Addressing non-stationary fishery dynamics and demographic complexity in integrated stock assessment models

Abstract

Integrated stock assessment models are complex non-linear statistical models that fit a variety of fishery-dependent and independent data sources to estimate the status and trends of fish populations, providing recommendations for sustainable harvest levels. Given their complexity, simplifying assumptions are necessary in stock assessment models to balance model parsimony versus complexity, while also considering data limitations. In this dissertation, I investigated considerations for addressing non-stationary fishery dynamics and evaluated the consequences of oversimplified assumptions of fishery dynamics and sex-specific demography in stock assessment models. Using Alaska sablefish (Anoplopoma fimbria) as a case-study, I developed a generalized framework to standardize fishery-dependent abundance indices, while incorporating various data sources and catch records from multiple gear types to address rapid shifts in fishery fleet structure (Chapter 2). Building on this foundation, I then explored the implications of accounting for, or ignoring, complex temporal changes in fishery fleet structure in stock assessment models by comparing multi-fleet and single-fleet models (Chapter 3). Here, I found that the treatment of fleet structure generally had minimal impacts on quantities of management interest, but selectivity assumptions had large impacts on recommended harvest levels. I then employed a generalized simulation-estimation framework to evaluate the performance of different stock assessment approaches for addressing changes in fleet structure (Chapter 4), which suggested that single-fleet models with time-varying selectivity are adequate for accounting for changes in fleet structure.

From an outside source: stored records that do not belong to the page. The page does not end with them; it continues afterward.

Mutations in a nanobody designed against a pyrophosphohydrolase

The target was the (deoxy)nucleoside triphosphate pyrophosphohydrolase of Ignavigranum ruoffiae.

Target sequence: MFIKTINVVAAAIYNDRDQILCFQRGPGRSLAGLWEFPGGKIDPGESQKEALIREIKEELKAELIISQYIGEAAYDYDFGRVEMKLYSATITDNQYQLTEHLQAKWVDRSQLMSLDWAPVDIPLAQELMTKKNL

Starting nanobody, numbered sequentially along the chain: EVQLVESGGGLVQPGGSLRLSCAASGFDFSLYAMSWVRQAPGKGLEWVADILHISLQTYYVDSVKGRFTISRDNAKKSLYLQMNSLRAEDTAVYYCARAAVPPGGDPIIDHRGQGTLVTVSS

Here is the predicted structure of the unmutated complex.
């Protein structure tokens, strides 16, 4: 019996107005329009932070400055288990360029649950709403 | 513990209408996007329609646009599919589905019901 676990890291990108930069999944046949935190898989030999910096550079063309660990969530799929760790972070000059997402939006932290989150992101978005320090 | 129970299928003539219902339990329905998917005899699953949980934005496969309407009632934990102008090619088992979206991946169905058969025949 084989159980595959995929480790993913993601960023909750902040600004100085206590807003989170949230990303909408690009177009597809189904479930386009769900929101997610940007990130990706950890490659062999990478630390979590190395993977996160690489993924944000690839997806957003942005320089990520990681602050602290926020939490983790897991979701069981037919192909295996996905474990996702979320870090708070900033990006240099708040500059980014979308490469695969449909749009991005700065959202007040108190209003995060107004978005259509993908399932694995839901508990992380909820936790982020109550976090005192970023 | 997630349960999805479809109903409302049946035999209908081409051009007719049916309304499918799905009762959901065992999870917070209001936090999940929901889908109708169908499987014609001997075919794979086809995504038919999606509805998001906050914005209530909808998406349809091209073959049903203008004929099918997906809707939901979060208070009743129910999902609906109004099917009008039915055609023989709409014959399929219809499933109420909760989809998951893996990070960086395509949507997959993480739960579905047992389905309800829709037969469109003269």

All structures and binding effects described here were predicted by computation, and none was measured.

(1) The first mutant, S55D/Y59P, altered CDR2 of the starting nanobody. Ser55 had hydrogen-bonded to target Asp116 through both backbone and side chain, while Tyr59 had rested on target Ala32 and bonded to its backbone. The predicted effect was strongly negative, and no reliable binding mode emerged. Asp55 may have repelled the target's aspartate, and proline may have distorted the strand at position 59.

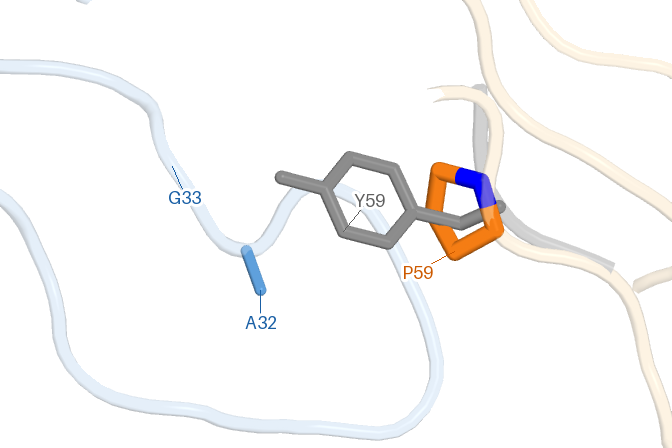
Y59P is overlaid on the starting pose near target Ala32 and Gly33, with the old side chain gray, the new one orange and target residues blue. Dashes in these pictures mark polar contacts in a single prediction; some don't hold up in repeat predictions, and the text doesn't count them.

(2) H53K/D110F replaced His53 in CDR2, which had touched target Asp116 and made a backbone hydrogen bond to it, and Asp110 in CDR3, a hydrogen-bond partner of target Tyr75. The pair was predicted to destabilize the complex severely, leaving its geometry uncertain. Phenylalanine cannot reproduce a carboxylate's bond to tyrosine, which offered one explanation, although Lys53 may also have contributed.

To understand the consequences of oversimplified assumptions of sex-specific demography in stock assessment models, I developed a simulation­ estimation framework (Chapter 5), which revealed that such simplifications led to suboptimal management advice. Collectively, this dissertation underscores the various approaches available for addressing non-stationary fishery dynamics, the importance of biologically motivated models that adequately reflect a population's demographic characteristics, and the necessity of expert judgment in stock assessment models given the constraints of data limitations.